Leading UCSF Faculty and Practitioners Incorporate Integrative Modalities through Training in the Integrative Medicine Scholars Program

Anand Dhruva, MD, UCSF Osher Center Director of Education, with learners.
July 16, 2020

As we look for solutions to new and old pressing problems, how can integrative medicine reach more people who need it? How can we empower current leaders with integrative medicine tools? The Osher Center is proud to introduce our five incoming Integrative Medicine Scholars—all established physicians in other medical specialties—who will be joining together for a yearlong training program that coincides with the continuation of their practice. This program meets the need for accessible training in integrative medicine for established UCSF faculty and practitioners looking to incorporate integrative medicine into their clinical practice, research, and teaching. Osher Center Director of Education, Anand Dhruva, MD, explains that while most integrative medicine training is geared towards people earlier in their career, the “scholars program takes people already established and highly productive and allows them to shift their attention to integrative medicine.”  

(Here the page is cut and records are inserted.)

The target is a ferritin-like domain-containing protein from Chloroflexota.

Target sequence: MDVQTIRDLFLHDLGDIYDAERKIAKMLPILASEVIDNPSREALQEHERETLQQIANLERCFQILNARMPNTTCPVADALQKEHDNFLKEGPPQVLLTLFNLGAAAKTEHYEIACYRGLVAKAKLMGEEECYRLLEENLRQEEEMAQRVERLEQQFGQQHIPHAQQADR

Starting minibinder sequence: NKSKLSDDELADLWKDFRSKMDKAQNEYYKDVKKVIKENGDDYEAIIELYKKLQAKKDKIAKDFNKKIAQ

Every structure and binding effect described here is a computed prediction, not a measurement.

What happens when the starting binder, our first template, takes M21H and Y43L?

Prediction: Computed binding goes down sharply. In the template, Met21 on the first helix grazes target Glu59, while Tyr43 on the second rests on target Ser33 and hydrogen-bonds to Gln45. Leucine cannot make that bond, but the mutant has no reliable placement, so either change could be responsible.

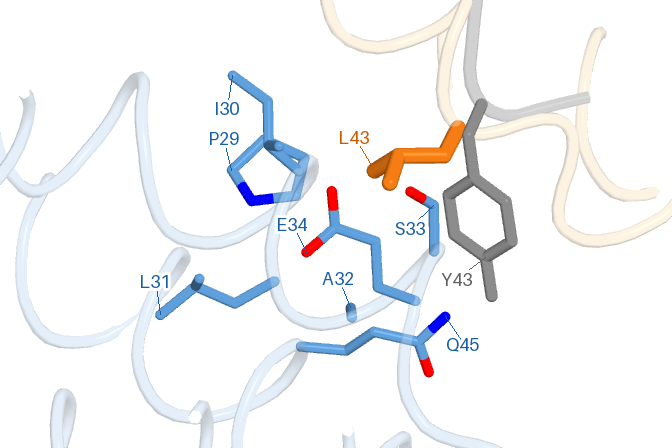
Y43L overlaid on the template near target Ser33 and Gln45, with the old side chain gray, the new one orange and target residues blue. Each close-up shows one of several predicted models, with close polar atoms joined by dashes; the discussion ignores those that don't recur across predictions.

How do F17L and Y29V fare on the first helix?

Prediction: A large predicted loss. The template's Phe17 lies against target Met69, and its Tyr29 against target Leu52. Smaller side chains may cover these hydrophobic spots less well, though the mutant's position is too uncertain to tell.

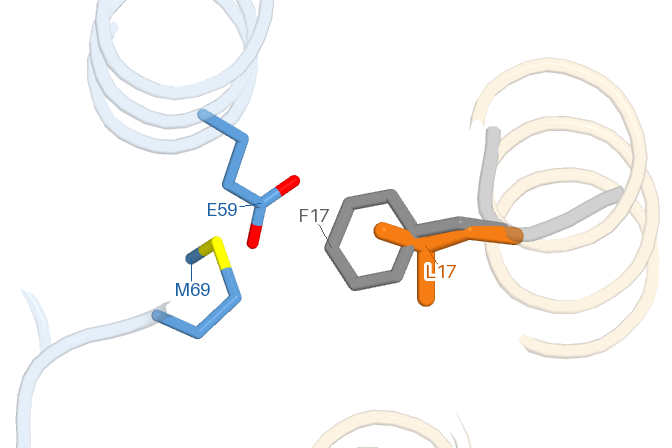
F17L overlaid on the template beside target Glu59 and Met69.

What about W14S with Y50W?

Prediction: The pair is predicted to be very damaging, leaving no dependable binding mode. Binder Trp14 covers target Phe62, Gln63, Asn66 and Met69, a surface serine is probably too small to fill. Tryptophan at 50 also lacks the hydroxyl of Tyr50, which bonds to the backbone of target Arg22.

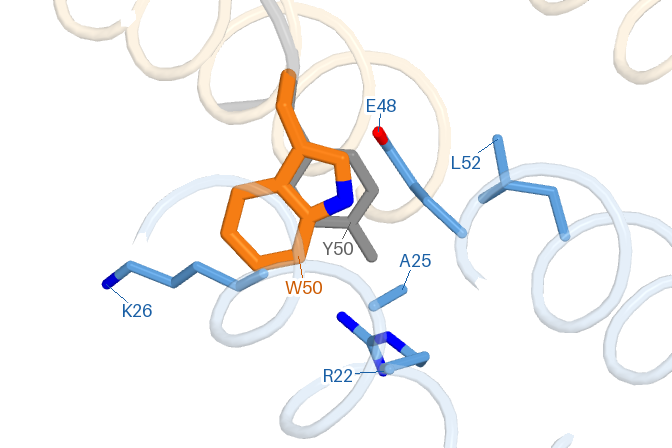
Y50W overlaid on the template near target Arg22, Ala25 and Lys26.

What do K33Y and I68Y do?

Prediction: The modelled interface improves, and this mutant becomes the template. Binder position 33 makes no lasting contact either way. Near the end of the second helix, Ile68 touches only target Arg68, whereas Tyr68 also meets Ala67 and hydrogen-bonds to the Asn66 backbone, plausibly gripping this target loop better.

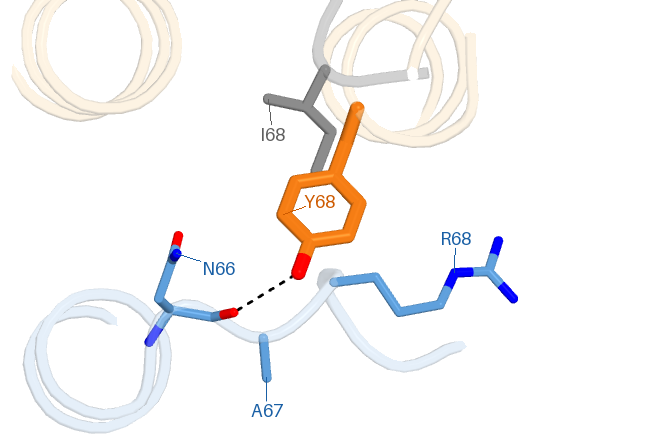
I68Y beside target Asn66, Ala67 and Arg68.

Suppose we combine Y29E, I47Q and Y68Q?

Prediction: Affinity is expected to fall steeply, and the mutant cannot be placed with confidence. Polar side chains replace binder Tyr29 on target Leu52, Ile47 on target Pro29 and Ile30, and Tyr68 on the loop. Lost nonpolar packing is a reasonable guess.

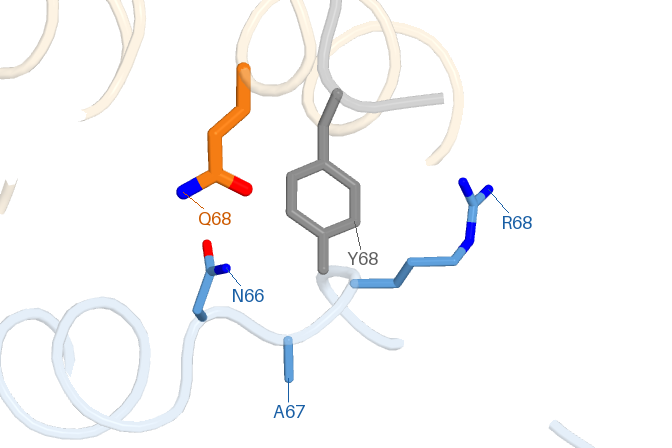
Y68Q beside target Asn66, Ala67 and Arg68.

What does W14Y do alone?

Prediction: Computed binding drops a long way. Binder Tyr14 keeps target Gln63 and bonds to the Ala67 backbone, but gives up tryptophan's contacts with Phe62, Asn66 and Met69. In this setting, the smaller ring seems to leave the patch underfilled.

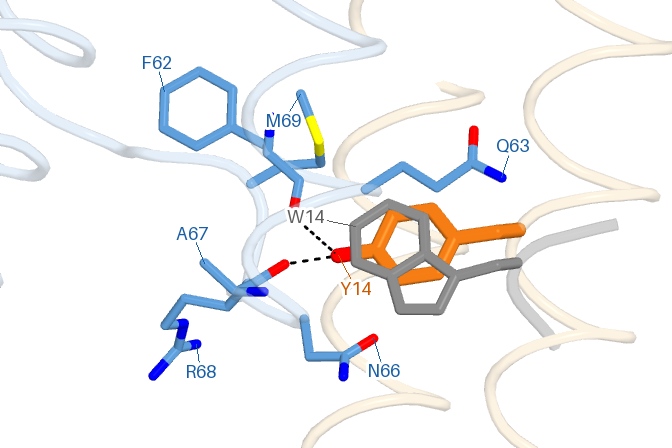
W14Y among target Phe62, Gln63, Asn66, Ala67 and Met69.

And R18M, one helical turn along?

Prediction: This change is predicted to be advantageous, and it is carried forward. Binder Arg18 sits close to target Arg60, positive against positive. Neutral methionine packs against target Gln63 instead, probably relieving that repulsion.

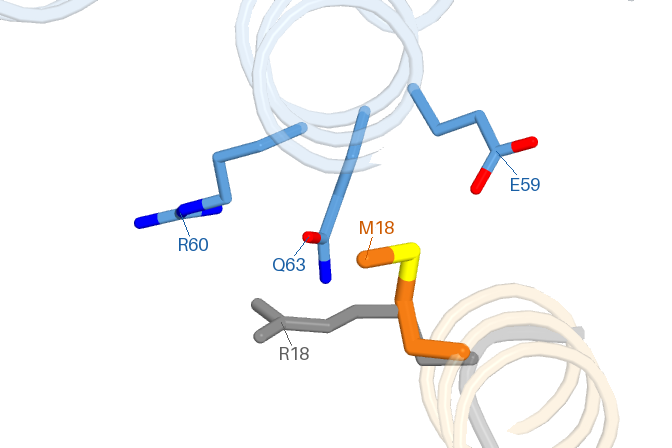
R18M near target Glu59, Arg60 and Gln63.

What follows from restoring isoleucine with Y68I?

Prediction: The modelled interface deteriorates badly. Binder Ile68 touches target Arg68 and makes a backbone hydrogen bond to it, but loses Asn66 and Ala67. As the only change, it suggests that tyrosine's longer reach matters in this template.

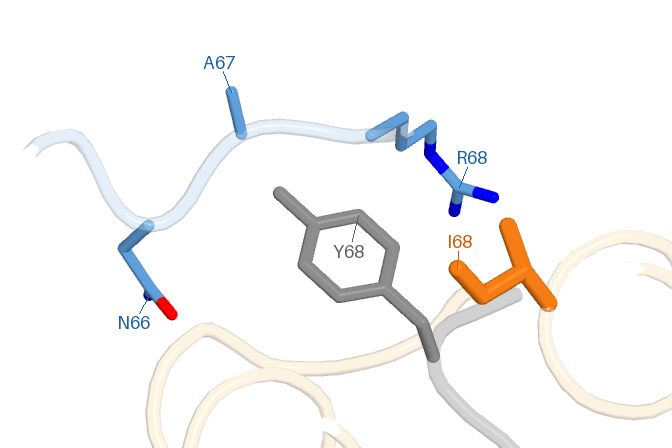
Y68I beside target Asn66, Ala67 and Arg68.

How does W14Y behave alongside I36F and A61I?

Incoming Integrative Medicine Scholars: 

  • Shannon Fogh, MD; Radiation Cancer Specialist, Department of Radiation Oncology, UCSF 
  • Meghan Jobson, MD, PhD; Palliative Medicine Fellow, Department of Medicine, UCSF 
  • Natalie Marshall, MD; Medical Director, UCSF – John Muir Health Cancer Center in Berkeley 
  • Kavita Mishra, MD, MPH; Associate Professor, Department of Radiation Oncology, UCSF 
  • Juliet Morgan, MD; Chief Resident for Education, Psychiatry, UCSF Weill Institute for Neurosciences, Department for Psychiatry and Behavioral Sciences, UCSF 

As part of the Osher Collaborative for Integrative Medicine, our scholars will be training alongside five Northwestern University faculty members. The jointly developed curriculum draws on extensive expertise across the Collaborative and is designed to be adapted to the needs of learners at different levels. In addition to the weekly seminars, scholars participate in clinical observation and case discussions with Osher Center faculty and complete an independent scholarly project.   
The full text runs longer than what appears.